Start of DATASET EXTRACT

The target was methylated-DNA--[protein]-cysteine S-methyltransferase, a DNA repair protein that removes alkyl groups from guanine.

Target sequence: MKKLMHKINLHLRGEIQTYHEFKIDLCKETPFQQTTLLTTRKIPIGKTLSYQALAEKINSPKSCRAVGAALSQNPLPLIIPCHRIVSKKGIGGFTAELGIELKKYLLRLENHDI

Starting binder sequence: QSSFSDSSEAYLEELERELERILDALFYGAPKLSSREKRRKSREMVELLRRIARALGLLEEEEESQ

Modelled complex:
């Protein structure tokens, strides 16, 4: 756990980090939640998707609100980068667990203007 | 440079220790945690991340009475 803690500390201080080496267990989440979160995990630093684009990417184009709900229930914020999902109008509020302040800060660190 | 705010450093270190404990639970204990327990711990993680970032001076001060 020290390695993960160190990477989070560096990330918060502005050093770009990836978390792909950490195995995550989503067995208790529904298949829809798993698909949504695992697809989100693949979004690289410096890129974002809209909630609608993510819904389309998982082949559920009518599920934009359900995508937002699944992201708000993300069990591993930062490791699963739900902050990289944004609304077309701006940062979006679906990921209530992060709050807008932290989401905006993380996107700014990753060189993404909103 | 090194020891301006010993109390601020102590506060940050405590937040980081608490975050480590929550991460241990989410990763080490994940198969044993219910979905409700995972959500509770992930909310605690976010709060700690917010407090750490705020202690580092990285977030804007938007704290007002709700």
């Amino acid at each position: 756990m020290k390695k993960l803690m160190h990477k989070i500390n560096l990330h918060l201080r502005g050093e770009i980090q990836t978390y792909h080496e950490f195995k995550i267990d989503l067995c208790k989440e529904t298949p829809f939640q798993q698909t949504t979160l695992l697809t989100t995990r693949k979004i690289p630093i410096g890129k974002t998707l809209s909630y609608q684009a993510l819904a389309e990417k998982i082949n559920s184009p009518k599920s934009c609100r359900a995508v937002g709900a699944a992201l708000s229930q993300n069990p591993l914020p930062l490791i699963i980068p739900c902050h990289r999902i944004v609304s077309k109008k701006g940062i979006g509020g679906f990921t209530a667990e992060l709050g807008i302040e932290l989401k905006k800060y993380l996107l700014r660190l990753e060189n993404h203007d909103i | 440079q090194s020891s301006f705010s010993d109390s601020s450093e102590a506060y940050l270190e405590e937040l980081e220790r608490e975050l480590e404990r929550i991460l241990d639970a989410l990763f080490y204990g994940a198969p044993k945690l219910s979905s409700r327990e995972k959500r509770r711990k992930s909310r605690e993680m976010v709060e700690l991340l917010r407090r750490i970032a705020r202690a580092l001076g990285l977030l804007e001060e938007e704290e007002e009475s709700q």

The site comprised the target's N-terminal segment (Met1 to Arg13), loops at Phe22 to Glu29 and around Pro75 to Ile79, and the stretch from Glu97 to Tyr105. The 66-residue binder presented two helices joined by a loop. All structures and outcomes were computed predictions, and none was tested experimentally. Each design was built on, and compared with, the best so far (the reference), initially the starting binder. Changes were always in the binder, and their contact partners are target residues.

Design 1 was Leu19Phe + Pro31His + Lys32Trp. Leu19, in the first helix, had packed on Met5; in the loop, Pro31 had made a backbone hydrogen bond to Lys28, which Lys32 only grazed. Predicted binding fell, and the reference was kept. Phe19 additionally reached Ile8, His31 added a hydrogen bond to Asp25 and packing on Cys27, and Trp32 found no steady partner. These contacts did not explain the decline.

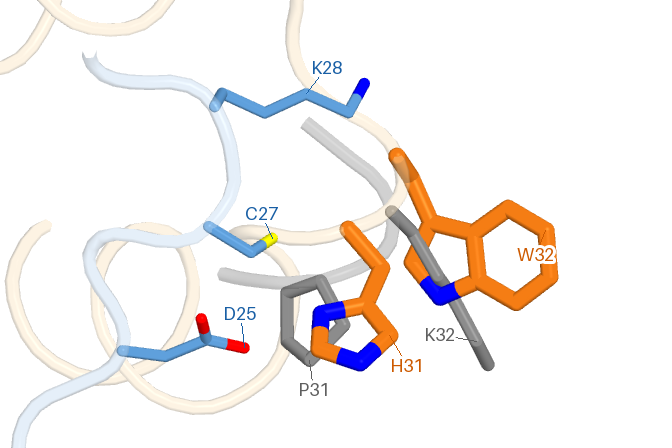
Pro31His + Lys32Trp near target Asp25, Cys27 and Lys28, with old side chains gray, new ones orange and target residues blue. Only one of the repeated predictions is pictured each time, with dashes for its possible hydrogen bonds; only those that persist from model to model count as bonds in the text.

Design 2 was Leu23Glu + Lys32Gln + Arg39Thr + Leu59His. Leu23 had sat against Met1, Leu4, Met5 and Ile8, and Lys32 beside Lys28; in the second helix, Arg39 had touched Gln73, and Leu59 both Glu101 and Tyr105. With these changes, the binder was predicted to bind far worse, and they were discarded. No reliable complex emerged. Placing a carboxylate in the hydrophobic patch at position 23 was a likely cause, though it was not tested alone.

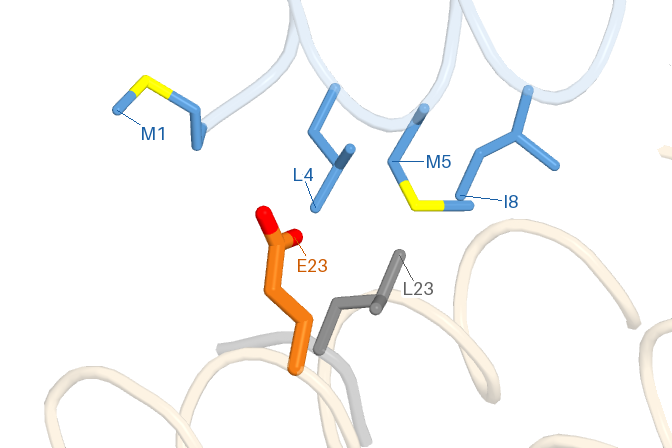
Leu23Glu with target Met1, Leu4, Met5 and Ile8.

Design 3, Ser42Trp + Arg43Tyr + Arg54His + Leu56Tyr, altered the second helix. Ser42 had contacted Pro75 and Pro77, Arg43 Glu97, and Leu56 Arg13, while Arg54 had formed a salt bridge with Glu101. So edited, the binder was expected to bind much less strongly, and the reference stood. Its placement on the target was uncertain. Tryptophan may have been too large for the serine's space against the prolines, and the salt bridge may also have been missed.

End of DATASET EXTRACT

Set down each of the records precisely, leaving any pictures behind.

_SOLUTION_.
The target was methylated-DNA--[protein]-cysteine S-methyltransferase, a DNA repair protein that removes alkyl groups from guanine.

Target sequence: MKKLMHKINLHLRGEIQTYHEFKIDLCKETPFQQTTLLTTRKIPIGKTLSYQALAEKINSPKSCRAVGAALSQNPLPLIIPCHRIVSKKGIGGFTAELGIELKKYLLRLENHDI

Starting binder sequence: QSSFSDSSEAYLEELERELERILDALFYGAPKLSSREKRRKSREMVELLRRIARALGLLEEEEESQ

Modelled complex:
């Protein structure tokens, strides 16, 4: 756990980090939640998707609100980068667990203007 | 440079220790945690991340009475 803690500390201080080496267990989440979160995990630093684009990417184009709900229930914020999902109008509020302040800060660190 | 705010450093270190404990639970204990327990711990993680970032001076001060 020290390695993960160190990477989070560096990330918060502005050093770009990836978390792909950490195995995550989503067995208790529904298949829809798993698909949504695992697809989100693949979004690289410096890129974002809209909630609608993510819904389309998982082949559920009518599920934009359900995508937002699944992201708000993300069990591993930062490791699963739900902050990289944004609304077309701006940062979006679906990921209530992060709050807008932290989401905006993380996107700014990753060189993404909103 | 090194020891301006010993109390601020102590506060940050405590937040980081608490975050480590929550991460241990989410990763080490994940198969044993219910979905409700995972959500509770992930909310605690976010709060700690917010407090750490705020202690580092990285977030804007938007704290007002709700």
């Amino acid at each position: 756990m020290k390695k993960l803690m160190h990477k989070i500390n560096l990330h918060l201080r502005g050093e770009i980090q990836t978390y792909h080496e950490f195995k995550i267990d989503l067995c208790k989440e529904t298949p829809f939640q798993q698909t949504t979160l695992l697809t989100t995990r693949k979004i690289p630093i410096g890129k974002t998707l809209s909630y609608q684009a993510l819904a389309e990417k998982i082949n559920s184009p009518k599920s934009c609100r359900a995508v937002g709900a699944a992201l708000s229930q993300n069990p591993l914020p930062l490791i699963i980068p739900c902050h990289r999902i944004v609304s077309k109008k701006g940062i979006g509020g679906f990921t209530a667990e992060l709050g807008i302040e932290l989401k905006k800060y993380l996107l700014r660190l990753e060189n993404h203007d909103i | 440079q090194s020891s301006f705010s010993d109390s601020s450093e102590a506060y940050l270190e405590e937040l980081e220790r608490e975050l480590e404990r929550i991460l241990d639970a989410l990763f080490y204990g994940a198969p044993k945690l219910s979905s409700r327990e995972k959500r509770r711990k992930s909310r605690e993680m976010v709060e700690l991340l917010r407090r750490i970032a705020r202690a580092l001076g990285l977030l804007e001060e938007e704290e007002e009475s709700q």

The site comprised the target's N-terminal segment (Met1 to Arg13), loops at Phe22 to Glu29 and around Pro75 to Ile79, and the stretch from Glu97 to Tyr105. The 66-residue binder presented two helices joined by a loop. All structures and outcomes were computed predictions, and none was tested experimentally. Each design was built on, and compared with, the best so far (the reference), initially the starting binder. Changes were always in the binder, and their contact partners are target residues.

Design 1 was Leu19Phe + Pro31His + Lys32Trp. Leu19, in the first helix, had packed on Met5; in the loop, Pro31 had made a backbone hydrogen bond to Lys28, which Lys32 only grazed. Predicted binding fell, and the reference was kept. Phe19 additionally reached Ile8, His31 added a hydrogen bond to Asp25 and packing on Cys27, and Trp32 found no steady partner. These contacts did not explain the decline.

Pro31His + Lys32Trp near target Asp25, Cys27 and Lys28, with old side chains gray, new ones orange and target residues blue. Only one of the repeated predictions is pictured each time, with dashes for its possible hydrogen bonds; only those that persist from model to model count as bonds in the text.

Design 2 was Leu23Glu + Lys32Gln + Arg39Thr + Leu59His. Leu23 had sat against Met1, Leu4, Met5 and Ile8, and Lys32 beside Lys28; in the second helix, Arg39 had touched Gln73, and Leu59 both Glu101 and Tyr105. With these changes, the binder was predicted to bind far worse, and they were discarded. No reliable complex emerged. Placing a carboxylate in the hydrophobic patch at position 23 was a likely cause, though it was not tested alone.

Leu23Glu with target Met1, Leu4, Met5 and Ile8.

Design 3, Ser42Trp + Arg43Tyr + Arg54His + Leu56Tyr, altered the second helix. Ser42 had contacted Pro75 and Pro77, Arg43 Glu97, and Leu56 Arg13, while Arg54 had formed a salt bridge with Glu101. So edited, the binder was expected to bind much less strongly, and the reference stood. Its placement on the target was uncertain. Tryptophan may have been too large for the serine's space against the prolines, and the salt bridge may also have been missed.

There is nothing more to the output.